UTA researchers develop tool to more easily detect esophageal cancer cells
Researchers at the University of Texas at Arlington’s College of Nursing and Health Innovation have developed a new nanoparticle-based platform for simultaneous imaging and treatment of esophageal cancer.
Together with colleagues from The Ohio State University, researchers manufactured polypeptide nanoparticles, which have near infrared fluorescence for better tissue imaging. They also modified the nanoparticles with tumor targeting properties and then loaded the nanoparticles with a chemotherapy drug.

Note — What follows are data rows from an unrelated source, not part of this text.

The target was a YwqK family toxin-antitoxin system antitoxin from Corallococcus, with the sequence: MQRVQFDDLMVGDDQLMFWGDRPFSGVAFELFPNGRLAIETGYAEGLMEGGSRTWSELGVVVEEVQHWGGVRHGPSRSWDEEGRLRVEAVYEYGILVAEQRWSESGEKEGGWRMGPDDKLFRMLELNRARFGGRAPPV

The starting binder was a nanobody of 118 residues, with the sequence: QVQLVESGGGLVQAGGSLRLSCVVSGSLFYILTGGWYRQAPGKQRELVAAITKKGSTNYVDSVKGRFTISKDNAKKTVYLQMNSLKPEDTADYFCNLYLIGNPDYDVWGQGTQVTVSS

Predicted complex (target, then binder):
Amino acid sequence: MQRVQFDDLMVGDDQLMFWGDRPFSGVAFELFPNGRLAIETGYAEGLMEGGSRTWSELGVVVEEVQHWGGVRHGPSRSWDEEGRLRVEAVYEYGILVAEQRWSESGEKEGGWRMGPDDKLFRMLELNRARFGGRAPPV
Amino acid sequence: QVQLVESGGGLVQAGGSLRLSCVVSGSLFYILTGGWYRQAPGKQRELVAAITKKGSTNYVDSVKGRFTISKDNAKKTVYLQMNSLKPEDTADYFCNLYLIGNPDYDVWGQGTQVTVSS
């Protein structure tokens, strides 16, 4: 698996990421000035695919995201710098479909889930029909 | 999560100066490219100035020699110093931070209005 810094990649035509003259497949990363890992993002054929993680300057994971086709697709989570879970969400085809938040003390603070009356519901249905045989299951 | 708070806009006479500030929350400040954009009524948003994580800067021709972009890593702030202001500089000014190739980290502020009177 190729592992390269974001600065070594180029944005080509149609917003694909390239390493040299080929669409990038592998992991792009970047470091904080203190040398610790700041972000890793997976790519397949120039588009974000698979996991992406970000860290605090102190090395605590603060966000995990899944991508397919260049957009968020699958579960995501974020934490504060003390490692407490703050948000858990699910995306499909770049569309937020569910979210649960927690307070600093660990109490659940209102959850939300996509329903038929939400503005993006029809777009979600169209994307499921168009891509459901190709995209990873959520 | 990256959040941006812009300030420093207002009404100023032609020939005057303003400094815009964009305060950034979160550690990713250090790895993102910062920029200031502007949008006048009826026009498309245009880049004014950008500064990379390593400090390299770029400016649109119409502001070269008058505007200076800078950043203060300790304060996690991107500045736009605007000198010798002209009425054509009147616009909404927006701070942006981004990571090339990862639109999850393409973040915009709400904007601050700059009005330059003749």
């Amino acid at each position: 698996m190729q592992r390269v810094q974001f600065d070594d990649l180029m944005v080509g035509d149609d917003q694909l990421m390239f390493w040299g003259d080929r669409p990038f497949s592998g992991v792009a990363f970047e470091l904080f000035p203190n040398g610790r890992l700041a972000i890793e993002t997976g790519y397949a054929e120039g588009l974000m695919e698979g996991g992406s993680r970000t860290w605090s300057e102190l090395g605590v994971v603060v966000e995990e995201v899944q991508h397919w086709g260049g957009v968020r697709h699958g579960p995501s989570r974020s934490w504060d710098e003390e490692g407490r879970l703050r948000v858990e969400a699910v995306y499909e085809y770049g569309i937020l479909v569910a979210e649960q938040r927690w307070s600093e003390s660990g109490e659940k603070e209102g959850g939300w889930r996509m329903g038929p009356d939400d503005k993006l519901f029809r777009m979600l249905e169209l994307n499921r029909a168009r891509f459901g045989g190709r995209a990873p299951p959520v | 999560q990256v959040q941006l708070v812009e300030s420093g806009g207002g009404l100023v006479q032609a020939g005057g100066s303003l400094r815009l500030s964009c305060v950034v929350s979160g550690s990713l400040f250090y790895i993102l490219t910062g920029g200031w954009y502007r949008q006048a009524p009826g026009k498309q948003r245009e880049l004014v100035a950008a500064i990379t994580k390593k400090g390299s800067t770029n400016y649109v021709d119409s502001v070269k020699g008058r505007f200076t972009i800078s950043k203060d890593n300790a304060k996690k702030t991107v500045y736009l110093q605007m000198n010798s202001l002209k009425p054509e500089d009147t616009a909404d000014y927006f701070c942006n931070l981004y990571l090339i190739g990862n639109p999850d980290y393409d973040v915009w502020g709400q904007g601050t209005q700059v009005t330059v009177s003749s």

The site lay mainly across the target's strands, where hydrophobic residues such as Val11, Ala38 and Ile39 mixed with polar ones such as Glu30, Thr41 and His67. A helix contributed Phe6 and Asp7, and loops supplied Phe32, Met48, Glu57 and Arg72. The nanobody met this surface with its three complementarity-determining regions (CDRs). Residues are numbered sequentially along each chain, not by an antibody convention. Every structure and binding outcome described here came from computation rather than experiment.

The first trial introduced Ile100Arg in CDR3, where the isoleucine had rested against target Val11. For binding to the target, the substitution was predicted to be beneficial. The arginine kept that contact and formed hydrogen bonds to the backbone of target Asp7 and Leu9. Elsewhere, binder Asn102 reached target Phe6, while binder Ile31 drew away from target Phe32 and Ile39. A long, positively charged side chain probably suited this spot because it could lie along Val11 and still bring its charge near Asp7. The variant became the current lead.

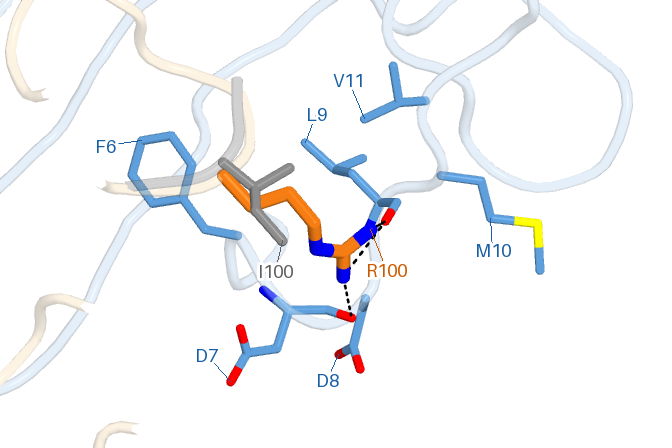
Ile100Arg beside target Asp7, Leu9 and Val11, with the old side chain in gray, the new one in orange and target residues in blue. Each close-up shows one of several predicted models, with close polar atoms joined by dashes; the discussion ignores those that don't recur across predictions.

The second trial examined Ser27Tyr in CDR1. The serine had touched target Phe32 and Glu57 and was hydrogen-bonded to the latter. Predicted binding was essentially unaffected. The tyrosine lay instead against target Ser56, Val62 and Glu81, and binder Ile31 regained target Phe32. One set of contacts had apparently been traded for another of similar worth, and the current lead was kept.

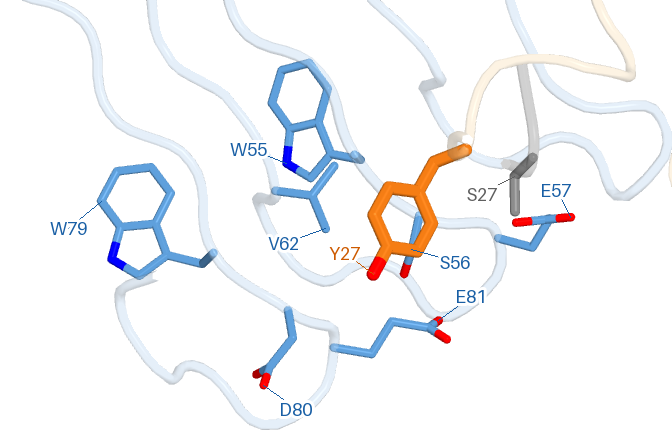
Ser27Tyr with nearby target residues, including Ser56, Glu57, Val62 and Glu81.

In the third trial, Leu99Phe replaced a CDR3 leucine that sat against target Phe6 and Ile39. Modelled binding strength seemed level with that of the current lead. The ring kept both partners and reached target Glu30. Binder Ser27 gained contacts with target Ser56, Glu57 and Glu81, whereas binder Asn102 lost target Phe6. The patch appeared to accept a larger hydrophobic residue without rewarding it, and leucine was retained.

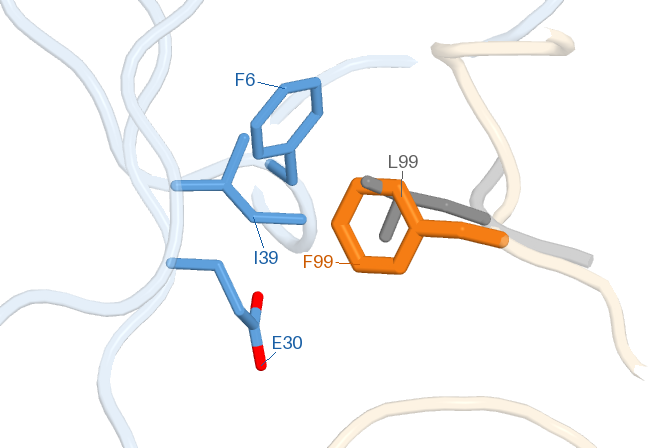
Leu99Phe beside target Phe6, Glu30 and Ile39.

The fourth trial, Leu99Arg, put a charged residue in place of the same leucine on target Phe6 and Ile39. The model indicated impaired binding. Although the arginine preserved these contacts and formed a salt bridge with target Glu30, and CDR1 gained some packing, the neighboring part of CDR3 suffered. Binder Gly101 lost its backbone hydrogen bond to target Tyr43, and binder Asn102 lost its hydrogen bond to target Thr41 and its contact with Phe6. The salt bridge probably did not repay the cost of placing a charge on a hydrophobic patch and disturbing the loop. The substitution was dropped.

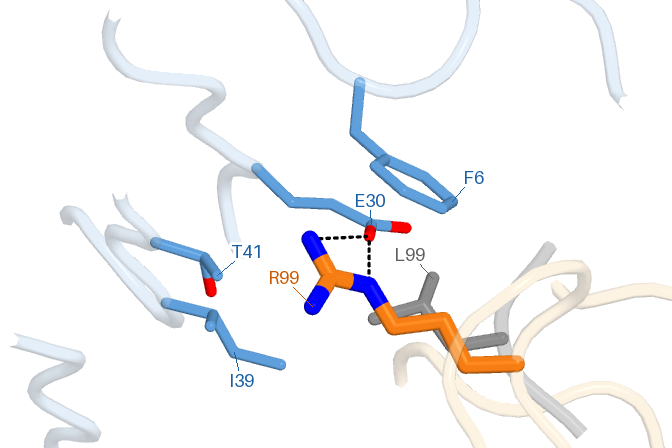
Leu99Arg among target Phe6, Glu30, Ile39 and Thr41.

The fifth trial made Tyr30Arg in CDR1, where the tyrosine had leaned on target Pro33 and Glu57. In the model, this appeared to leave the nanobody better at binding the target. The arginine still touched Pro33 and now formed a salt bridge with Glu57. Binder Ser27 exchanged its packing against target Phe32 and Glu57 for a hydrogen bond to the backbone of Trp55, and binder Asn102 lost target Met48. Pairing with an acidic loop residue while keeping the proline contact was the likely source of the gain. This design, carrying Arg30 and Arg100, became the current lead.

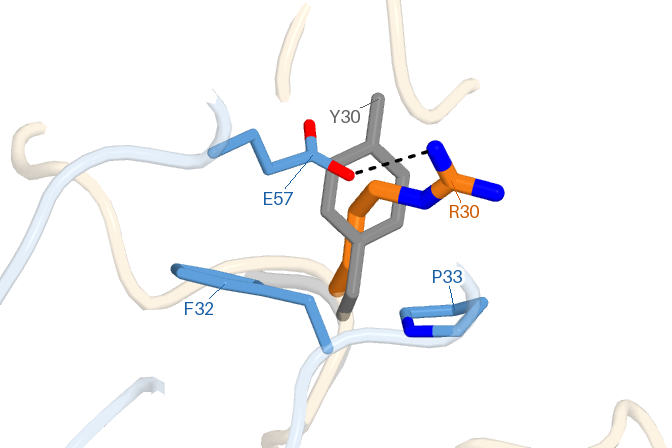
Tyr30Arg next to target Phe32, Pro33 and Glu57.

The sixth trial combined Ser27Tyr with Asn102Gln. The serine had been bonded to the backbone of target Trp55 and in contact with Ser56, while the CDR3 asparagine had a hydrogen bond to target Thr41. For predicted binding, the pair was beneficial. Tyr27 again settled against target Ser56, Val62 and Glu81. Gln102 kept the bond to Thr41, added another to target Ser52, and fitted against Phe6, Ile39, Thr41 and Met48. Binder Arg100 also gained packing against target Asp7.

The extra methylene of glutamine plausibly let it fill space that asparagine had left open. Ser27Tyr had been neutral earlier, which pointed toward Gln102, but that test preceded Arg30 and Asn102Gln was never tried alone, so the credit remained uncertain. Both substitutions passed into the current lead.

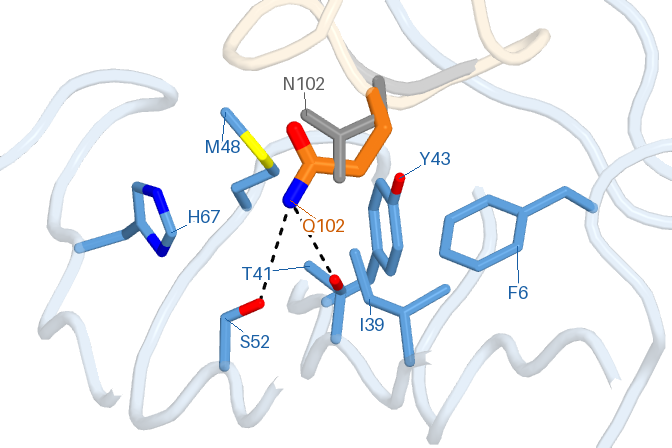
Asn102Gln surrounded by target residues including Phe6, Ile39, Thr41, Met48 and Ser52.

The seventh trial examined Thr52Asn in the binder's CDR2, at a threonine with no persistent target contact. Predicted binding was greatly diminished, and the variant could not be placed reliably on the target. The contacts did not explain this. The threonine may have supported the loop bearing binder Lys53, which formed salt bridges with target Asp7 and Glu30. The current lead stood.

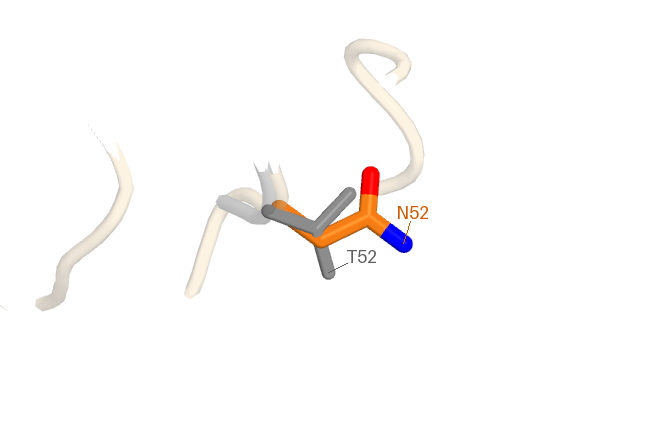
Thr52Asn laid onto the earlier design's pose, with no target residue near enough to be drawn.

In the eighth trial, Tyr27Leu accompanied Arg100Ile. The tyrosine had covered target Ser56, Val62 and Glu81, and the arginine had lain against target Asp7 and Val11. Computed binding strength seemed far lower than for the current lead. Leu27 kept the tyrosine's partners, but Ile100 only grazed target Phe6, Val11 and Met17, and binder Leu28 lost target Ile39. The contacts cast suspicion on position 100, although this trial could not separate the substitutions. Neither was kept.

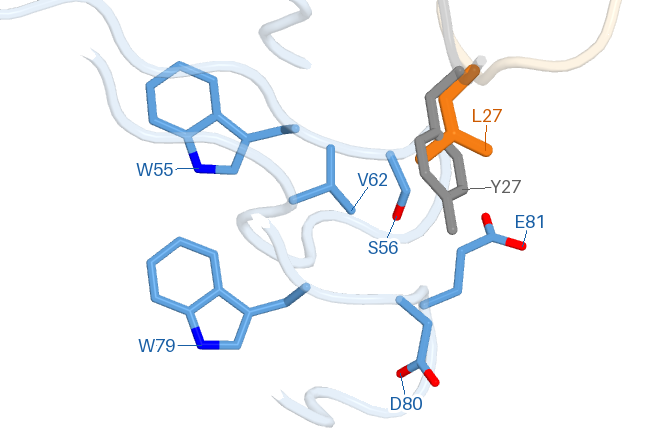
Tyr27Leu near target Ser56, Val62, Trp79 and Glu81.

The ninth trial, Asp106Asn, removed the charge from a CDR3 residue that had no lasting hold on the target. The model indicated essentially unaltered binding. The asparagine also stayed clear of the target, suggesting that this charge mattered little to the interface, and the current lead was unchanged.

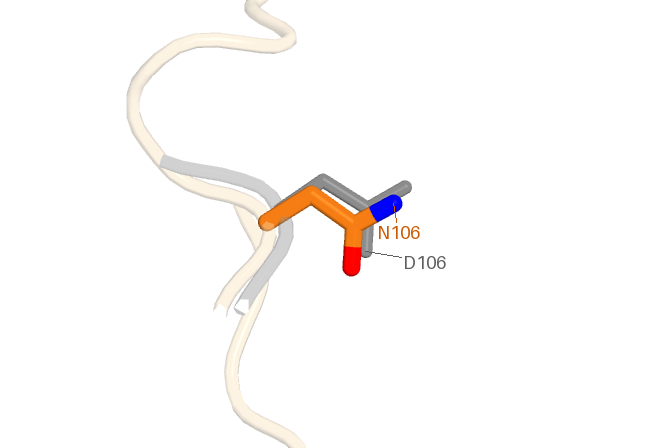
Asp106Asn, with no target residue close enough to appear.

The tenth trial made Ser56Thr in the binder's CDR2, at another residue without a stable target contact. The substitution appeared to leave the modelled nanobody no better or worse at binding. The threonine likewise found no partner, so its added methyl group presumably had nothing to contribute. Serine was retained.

“This is precision medicine,” said Zui Pan, an associate professor of nursing and one of the corresponding authors of a paper on this nanoparticle, which is scheduled to be published in the journal Nature Communications this month. “It is harder to detect the esophageal cancer tumor. One common detection method is the use of an endoscopic probe, which shines a white light through your throat. But the problem is the tumor is embedded in the normal tissue and difficult to see. This will help detect the tumor and guide the surgeon to the area that is lit up and surgically remove it, or consider alternative therapies.”
Esophageal cancer, the sixth leading cause of cancer death worldwide, is responsible for nearly 16,000 deaths in the United States each year, according to the American Cancer Society. It has few symptoms and is often diagnosed at a later stage. The five-year survival rate is less than 20 percent.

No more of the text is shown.